There is a lagoon on the campus. In nice weather, students would sit around it during lunch times. In the winter, if it froze enough, the surface would be smoothed and people would ice skate on it. The school yearbook was named The Lagoon after it.

In the 1970s, the school newspaper, The Reveillier, won numerous journalism awards for the quality of its writing. Some in the school administration and on the school board tried unsuccessfully to censor and put other limits on the paper, but those efforts were largely unsuccessful.
Another notable fact about Rich East was that it had a working, student-run radio station in the 1970s, very progressive for high schools at the time. The station's call letters were WRHS and operated on FM frequency 88.1.

On Oct. 15, 2019, Rich Township High School District 227 board members approved by a 4-3 vote a measure to consolidate the school district. In doing so, Rich East High School shut its doors in 2020. The two other township high schools, Rich Central and Rich South, will be retained. Board members cited declining enrollment numbers and aging facilities in need of millions in repairs as reasons for the move.

==Activities==
The activities included at Rich East are band, computer arts, chorus, dance, photography, ceramics/sculpture, drawing/painting, theater/drama, yearbook, debate, science and technology and student council/government.

==Student resources==

Students with learning disabilities have the option of being in a self-contained room with other students with learning disabilities or they can be completely included in the general education classroom.
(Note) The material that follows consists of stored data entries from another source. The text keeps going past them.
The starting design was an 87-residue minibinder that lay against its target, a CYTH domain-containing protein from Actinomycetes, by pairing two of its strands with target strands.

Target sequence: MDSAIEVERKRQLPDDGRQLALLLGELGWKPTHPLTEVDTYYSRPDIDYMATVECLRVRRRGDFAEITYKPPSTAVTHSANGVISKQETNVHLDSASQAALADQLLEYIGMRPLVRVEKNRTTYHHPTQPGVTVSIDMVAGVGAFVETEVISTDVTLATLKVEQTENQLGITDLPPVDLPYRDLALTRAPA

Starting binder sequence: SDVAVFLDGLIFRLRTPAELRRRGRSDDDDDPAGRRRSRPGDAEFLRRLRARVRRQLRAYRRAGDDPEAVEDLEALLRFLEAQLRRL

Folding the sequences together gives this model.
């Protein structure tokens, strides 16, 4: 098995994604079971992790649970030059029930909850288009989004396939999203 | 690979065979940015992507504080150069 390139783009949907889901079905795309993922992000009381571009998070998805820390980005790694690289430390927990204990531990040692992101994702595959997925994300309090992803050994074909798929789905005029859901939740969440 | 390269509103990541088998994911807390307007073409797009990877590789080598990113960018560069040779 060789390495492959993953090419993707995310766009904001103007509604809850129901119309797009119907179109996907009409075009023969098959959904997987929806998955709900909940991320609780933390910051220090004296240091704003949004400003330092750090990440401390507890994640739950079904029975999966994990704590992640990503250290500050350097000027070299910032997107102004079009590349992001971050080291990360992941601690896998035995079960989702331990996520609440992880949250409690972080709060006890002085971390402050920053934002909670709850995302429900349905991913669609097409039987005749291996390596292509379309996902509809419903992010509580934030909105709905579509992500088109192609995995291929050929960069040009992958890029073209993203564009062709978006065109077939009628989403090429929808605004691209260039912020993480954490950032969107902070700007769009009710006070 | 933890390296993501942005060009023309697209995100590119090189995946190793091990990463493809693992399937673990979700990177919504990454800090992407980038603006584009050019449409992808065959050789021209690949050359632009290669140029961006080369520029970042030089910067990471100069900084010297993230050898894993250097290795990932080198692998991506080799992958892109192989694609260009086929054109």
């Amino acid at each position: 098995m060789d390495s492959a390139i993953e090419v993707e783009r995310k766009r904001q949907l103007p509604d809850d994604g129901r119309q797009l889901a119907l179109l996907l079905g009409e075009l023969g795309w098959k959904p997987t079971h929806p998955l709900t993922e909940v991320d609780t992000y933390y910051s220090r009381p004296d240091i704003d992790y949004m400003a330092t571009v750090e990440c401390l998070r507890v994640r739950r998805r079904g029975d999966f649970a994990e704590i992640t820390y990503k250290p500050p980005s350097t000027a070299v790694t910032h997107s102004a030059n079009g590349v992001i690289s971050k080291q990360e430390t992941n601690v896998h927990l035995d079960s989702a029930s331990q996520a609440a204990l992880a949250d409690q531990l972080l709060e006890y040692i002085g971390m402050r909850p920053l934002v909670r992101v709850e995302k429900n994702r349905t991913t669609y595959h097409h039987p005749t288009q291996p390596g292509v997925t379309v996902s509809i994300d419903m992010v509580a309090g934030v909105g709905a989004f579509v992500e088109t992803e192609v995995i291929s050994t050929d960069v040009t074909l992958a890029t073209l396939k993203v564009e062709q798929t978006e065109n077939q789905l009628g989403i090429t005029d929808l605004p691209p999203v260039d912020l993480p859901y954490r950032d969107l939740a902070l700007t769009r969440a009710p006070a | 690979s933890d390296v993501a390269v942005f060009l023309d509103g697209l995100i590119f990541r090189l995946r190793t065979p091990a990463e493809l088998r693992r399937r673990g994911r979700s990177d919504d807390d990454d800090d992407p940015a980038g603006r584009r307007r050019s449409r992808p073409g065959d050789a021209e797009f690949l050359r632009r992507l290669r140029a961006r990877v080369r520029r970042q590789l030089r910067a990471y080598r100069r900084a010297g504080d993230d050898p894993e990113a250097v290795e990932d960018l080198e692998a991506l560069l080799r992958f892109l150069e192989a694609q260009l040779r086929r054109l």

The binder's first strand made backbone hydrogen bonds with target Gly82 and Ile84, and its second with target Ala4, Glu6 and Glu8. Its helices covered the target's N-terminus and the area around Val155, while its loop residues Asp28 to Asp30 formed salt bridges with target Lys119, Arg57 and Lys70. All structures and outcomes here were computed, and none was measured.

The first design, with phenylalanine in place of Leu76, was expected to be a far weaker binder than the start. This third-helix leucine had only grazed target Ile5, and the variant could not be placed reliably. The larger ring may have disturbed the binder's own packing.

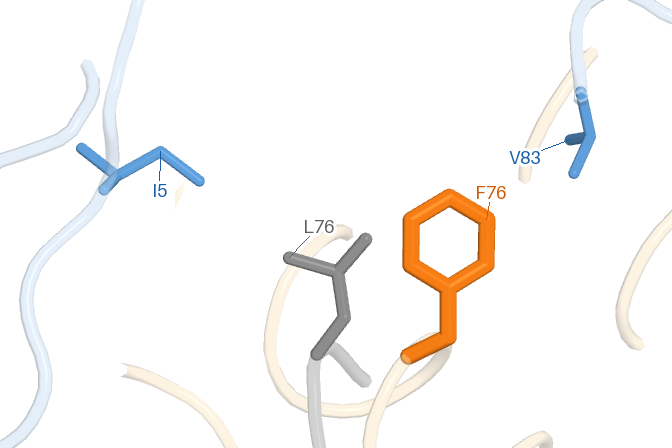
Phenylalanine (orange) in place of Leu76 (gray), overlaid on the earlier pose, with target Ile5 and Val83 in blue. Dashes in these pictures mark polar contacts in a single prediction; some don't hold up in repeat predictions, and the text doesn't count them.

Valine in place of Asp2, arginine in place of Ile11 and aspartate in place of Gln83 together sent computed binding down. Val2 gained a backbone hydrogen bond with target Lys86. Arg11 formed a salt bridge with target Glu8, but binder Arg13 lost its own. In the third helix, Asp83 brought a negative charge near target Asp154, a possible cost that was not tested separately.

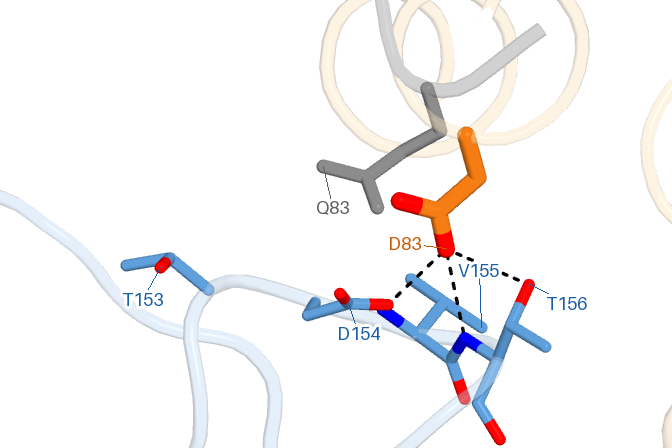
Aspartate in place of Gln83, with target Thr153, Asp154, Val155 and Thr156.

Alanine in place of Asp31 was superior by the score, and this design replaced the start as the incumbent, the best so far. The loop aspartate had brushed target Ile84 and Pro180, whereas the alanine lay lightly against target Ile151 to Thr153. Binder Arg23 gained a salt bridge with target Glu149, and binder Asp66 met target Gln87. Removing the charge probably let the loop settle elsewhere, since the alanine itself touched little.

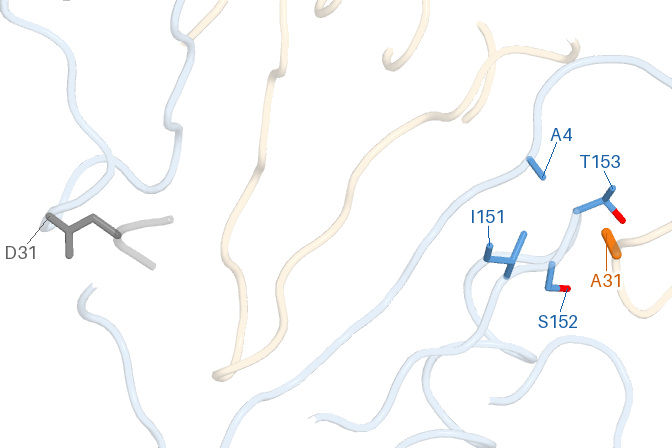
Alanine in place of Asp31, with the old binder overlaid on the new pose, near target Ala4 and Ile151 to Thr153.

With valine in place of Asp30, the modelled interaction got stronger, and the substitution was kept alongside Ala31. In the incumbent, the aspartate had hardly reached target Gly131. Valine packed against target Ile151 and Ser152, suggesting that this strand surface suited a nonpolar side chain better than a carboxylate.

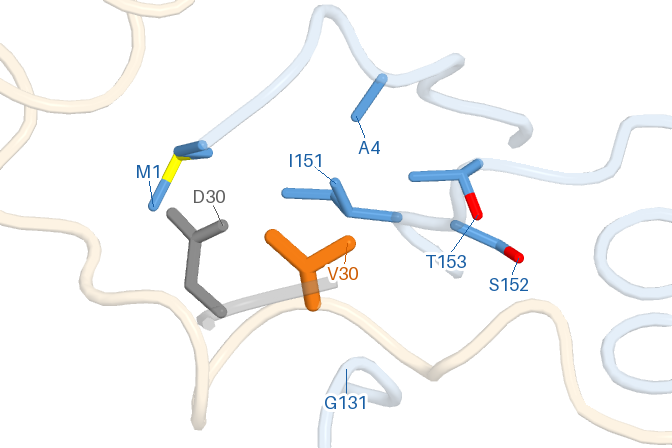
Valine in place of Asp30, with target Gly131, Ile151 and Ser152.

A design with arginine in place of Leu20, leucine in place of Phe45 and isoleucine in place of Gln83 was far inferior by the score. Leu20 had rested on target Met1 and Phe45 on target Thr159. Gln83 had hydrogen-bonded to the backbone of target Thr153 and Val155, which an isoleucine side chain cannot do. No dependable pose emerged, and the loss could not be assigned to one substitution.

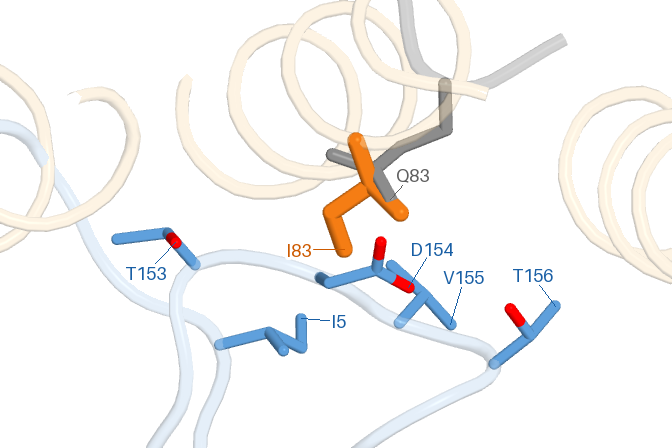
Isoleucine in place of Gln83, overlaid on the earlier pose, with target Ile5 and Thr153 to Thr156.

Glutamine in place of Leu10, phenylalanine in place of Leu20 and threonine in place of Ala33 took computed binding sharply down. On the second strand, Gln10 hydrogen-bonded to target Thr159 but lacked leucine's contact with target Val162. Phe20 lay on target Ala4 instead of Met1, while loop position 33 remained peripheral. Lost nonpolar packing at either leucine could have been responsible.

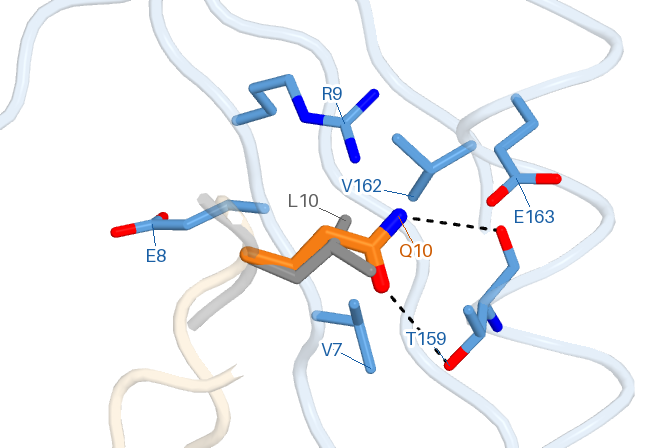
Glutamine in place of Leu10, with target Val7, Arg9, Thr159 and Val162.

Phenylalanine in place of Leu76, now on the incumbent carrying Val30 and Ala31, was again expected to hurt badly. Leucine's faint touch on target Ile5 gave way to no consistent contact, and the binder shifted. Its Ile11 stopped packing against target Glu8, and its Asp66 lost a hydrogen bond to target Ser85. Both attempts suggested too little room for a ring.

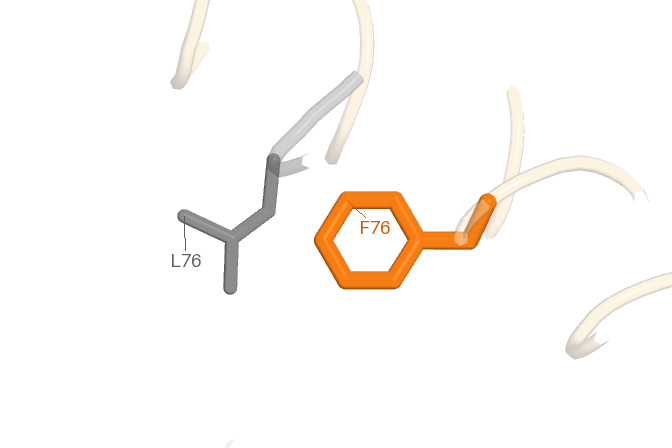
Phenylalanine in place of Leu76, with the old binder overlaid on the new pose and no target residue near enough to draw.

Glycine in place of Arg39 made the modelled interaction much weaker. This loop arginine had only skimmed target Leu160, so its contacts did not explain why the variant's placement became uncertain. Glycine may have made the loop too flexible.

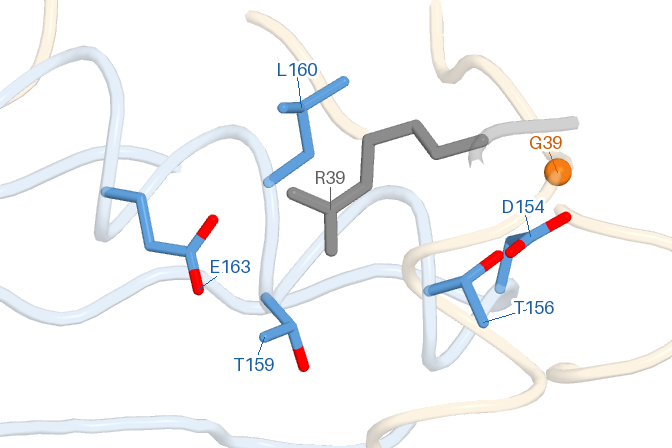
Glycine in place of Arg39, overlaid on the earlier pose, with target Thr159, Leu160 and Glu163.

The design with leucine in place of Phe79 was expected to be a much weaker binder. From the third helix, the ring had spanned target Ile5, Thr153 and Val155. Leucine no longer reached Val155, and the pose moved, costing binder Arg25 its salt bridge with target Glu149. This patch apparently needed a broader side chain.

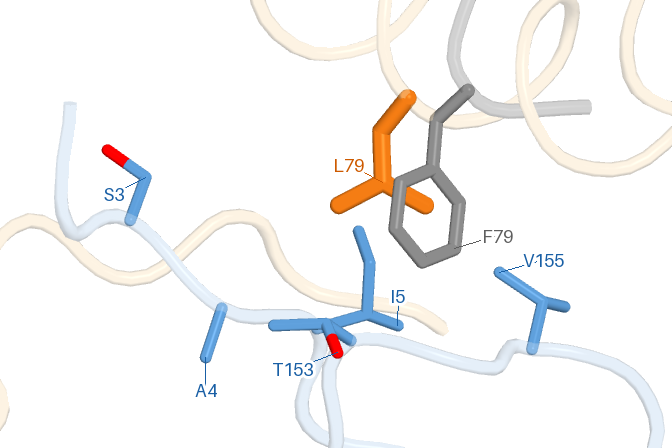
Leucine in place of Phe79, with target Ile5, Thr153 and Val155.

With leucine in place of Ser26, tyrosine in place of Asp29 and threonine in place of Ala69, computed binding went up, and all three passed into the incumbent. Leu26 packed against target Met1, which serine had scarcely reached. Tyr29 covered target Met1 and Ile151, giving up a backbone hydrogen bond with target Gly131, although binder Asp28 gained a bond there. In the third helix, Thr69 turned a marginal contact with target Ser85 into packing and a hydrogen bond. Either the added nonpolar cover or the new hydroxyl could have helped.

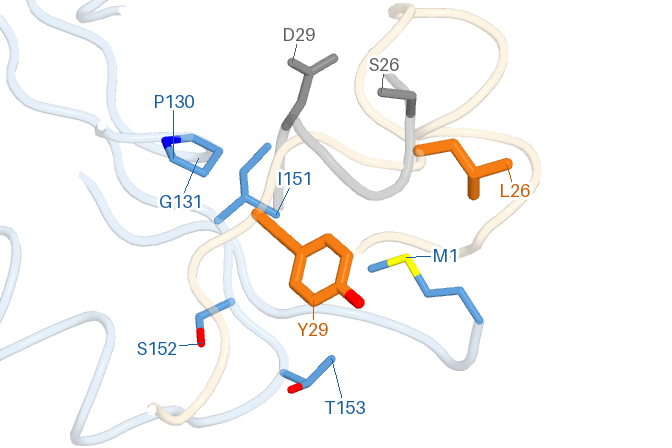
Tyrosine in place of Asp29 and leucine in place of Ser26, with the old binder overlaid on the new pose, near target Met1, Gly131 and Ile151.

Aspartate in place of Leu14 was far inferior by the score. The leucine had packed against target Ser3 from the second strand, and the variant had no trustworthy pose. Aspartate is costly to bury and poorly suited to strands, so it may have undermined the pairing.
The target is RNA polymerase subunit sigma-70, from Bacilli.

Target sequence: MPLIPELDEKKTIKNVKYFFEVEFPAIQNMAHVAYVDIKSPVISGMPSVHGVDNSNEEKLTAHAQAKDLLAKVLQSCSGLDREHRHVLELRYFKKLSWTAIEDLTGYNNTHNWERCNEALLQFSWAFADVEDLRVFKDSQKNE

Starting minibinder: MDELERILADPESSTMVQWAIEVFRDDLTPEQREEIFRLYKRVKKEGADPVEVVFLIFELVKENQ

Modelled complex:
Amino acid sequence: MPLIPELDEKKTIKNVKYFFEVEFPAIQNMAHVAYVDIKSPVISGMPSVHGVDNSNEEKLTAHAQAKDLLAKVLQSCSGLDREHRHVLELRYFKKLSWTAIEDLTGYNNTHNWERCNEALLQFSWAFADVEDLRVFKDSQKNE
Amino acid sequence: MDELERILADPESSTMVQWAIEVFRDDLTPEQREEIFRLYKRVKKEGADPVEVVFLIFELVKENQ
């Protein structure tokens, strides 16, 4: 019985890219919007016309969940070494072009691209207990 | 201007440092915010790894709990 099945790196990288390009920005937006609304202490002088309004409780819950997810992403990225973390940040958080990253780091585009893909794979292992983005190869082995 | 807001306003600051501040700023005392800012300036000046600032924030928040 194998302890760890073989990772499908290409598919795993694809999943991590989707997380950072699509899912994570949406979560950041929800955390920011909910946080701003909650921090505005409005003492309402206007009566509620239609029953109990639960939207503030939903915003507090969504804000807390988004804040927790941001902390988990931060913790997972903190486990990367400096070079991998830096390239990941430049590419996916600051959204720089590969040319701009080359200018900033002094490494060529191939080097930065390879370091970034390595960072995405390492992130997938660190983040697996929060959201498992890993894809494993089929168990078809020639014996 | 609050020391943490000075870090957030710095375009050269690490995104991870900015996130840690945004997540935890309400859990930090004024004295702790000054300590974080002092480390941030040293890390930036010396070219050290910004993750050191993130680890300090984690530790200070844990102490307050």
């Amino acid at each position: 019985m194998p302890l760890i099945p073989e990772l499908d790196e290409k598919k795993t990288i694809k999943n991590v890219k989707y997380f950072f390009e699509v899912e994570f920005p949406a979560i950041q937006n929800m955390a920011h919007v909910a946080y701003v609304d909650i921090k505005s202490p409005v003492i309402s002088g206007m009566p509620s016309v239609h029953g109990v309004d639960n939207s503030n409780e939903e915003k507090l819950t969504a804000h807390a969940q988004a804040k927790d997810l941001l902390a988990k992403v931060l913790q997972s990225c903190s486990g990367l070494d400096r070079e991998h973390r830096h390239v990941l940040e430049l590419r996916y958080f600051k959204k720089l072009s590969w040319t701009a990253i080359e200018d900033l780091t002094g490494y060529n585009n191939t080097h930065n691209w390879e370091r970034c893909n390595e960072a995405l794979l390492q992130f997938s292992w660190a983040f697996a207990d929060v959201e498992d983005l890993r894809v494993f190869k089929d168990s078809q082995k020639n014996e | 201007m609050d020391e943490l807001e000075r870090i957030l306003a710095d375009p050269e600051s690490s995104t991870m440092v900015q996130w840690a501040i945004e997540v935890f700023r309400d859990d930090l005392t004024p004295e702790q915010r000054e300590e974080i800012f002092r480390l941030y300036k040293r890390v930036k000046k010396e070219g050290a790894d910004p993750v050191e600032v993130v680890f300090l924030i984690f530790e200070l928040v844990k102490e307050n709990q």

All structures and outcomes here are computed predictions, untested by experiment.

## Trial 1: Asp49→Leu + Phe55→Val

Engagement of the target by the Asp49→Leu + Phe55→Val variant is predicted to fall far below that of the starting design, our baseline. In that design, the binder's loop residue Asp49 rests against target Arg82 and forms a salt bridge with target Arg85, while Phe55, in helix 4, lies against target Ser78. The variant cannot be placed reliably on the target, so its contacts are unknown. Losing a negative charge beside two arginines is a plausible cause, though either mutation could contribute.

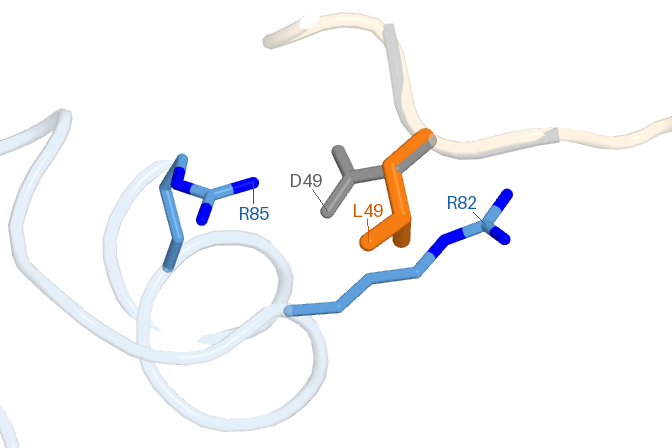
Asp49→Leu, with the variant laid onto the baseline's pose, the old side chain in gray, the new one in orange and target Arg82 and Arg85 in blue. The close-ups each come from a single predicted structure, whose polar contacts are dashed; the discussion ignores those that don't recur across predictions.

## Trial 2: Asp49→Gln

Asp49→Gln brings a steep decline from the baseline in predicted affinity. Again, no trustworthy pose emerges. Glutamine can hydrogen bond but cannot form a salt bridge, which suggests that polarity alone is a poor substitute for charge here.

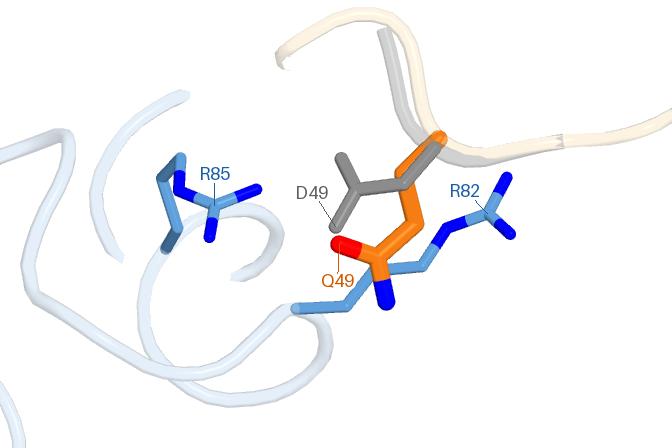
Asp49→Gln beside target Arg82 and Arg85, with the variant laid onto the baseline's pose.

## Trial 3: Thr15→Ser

Students who are English-learners also have two options. They may group together in one self-contained class all day, or they can be pulled out of the classroom as a group for only part of the day. Other student resources are the school nurses, guidance counselors, peer counselors, psychologists, tutors, the media center and the technology center.

==Notable alumni==

- Jon Asamoah (Class of 2006), is an offensive lineman in the NFL
- Tom Berenger (Class of 1967) is an Oscar–nominated actor, best known for his work in films (Platoon, Major League, The Big Chill)
- Craig Hodges (Class of 1978) is a former NBA guard (1982–92) and collegiate coach who won two NBA Championships with the Chicago Bulls
- Tony Lombardi (Class of 1980), football player and coach
- Chuck Martin (Class of 1986) is head football coach at Miami (Ohio) University
- Larry McCarren is a former All-Pro NFL center (1973–84), playing his entire career with the Green Bay Packers; later radio sportscaster for the Packers
- Berry Oakley, original bassist for the Allman Brothers Band
- Bruce Pavitt (Class of 1977), cofounder of independent record label Sub Pop
- Tom Spahn is a composer, an Emmy Award winner and Grammy Award nominee
- Pete Stanicek is a former MLB player and brother of Steve Stanicek (Baltimore Orioles)
- Steve Stanicek is a former MLB player (Milwaukee Brewers, Philadelphia Phillies)
- Kim Thayil (Class of 1978) is a guitarist and founding member of the rock band Soundgarden
- Dawn Upshaw (Class of 1978) is a multi–Grammy Award winning soprano
- Tom Wieghaus is a former MLB player (Montreal Expos, Houston Astros)
- Hiro Yamamoto (Class of 1979) is a founding member of and original bassist for the rock band Soundgarden
- Ryan Yarborough (Class of 1989) is a former NFL wide receiver (1994–98)
- Walter Young is a wide receiver who played for Illinois and the Pittsburgh Steelers

==Notable staff==
- Steve Fisher, head basketball coach of the San Diego State University men's basketball team, was the school's head boys basketball coach (1971–79). He later coached at the college level, which included leading the University of Michigan to the 1989 NCAA Men's Division I Basketball Championship.
- Craig Hodges was an assistant basketball coach with the school.
- Gene Smithson, former Rich East coach, later became head men's basketball coach for Illinois State, where his record was 66-18, and for Wichita State, where his teams went 155-81.